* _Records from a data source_
▬▬▬
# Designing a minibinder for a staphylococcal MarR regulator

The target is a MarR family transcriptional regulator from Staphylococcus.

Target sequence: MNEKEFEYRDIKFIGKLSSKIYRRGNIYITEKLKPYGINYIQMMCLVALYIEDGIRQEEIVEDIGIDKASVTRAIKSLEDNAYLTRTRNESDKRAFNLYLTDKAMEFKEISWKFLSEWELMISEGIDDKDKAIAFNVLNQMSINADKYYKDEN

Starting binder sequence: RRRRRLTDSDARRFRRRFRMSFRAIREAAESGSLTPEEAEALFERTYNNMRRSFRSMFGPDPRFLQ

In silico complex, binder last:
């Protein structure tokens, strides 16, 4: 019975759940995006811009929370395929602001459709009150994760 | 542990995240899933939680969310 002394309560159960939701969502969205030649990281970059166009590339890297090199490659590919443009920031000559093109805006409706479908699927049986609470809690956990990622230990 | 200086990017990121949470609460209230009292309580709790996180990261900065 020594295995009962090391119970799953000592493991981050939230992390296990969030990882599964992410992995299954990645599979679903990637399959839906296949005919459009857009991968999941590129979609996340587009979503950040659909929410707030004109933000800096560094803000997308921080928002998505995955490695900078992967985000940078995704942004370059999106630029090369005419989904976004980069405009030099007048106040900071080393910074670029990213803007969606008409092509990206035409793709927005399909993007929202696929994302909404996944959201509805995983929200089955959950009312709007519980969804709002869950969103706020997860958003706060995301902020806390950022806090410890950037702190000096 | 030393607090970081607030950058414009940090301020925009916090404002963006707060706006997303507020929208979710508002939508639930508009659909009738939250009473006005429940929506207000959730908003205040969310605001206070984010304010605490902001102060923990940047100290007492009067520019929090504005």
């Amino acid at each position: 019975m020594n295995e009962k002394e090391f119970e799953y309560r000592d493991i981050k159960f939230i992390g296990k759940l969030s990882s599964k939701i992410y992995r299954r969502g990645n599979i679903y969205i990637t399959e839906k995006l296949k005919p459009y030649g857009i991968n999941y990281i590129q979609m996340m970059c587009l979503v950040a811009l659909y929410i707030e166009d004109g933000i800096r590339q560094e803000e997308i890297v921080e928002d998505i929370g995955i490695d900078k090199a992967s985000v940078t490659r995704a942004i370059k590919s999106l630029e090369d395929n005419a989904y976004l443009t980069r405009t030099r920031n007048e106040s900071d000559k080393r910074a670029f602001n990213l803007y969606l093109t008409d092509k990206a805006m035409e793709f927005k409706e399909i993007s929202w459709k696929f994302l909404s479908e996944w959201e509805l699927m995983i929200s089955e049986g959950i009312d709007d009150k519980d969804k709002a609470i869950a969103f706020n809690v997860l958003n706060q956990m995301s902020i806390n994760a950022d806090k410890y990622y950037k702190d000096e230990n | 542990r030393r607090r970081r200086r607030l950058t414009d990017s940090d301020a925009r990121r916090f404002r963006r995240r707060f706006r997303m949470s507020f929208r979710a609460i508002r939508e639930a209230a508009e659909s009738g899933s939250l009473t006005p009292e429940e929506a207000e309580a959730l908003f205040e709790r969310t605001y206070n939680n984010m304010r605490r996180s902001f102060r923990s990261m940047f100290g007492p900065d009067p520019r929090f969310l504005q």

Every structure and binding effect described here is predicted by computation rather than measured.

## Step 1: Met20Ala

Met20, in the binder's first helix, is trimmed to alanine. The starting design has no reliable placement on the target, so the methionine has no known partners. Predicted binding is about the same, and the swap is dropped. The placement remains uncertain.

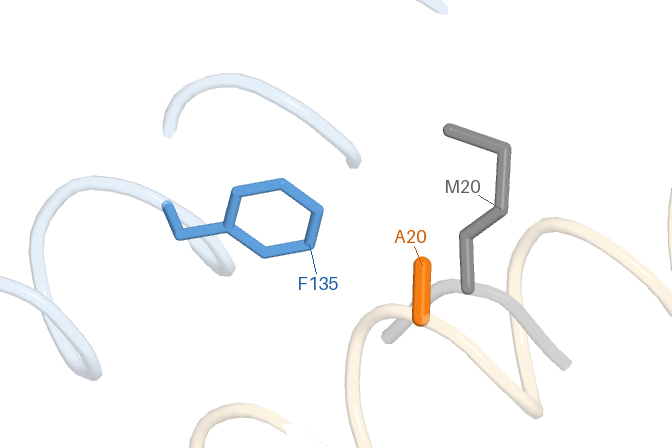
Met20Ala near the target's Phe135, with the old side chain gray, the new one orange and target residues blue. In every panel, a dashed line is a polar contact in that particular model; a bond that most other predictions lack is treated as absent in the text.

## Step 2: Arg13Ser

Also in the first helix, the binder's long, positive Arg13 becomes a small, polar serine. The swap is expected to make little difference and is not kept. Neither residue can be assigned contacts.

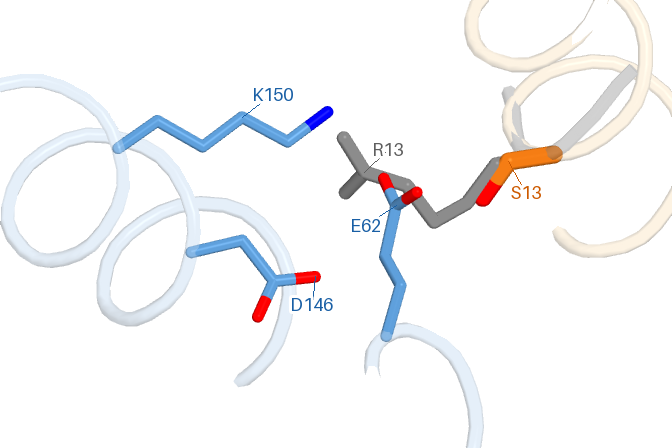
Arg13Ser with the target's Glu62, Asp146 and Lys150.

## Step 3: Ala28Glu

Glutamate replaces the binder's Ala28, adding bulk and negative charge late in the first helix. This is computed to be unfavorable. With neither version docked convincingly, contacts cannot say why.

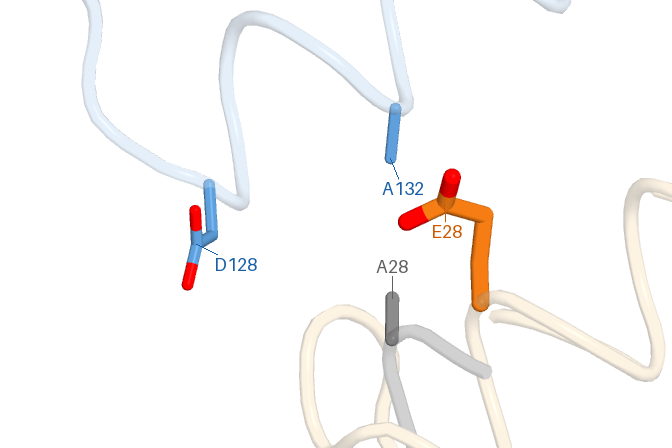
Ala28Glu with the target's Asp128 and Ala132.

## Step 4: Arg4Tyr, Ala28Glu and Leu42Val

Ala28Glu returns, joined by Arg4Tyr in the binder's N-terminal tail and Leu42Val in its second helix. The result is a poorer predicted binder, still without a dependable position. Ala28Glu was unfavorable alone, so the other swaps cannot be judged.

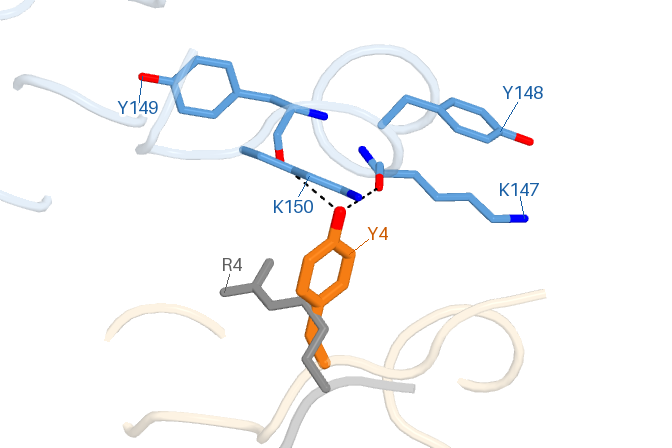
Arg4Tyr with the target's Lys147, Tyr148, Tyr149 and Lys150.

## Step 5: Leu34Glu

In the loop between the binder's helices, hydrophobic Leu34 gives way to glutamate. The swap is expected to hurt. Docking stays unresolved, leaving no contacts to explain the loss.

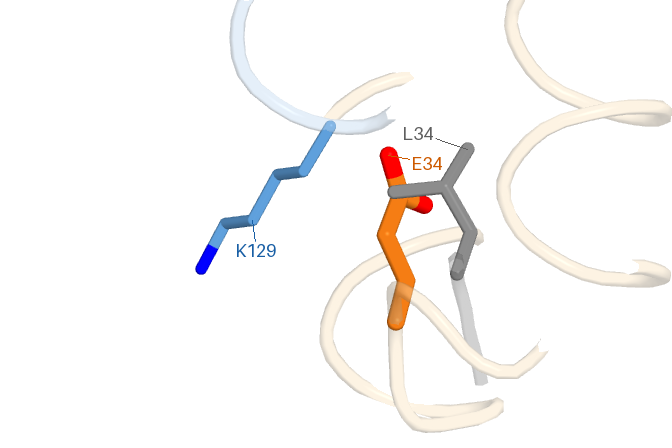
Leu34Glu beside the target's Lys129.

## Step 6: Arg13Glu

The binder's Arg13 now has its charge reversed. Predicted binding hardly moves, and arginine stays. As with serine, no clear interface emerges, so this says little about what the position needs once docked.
▬▬▬
* _Work instruction_
Which lines in the records above contain the word "regulator"? Return each of them.

* _Answer box_
# Designing a minibinder for a staphylococcal MarR regulator
The target is a MarR family transcriptional regulator from Staphylococcus.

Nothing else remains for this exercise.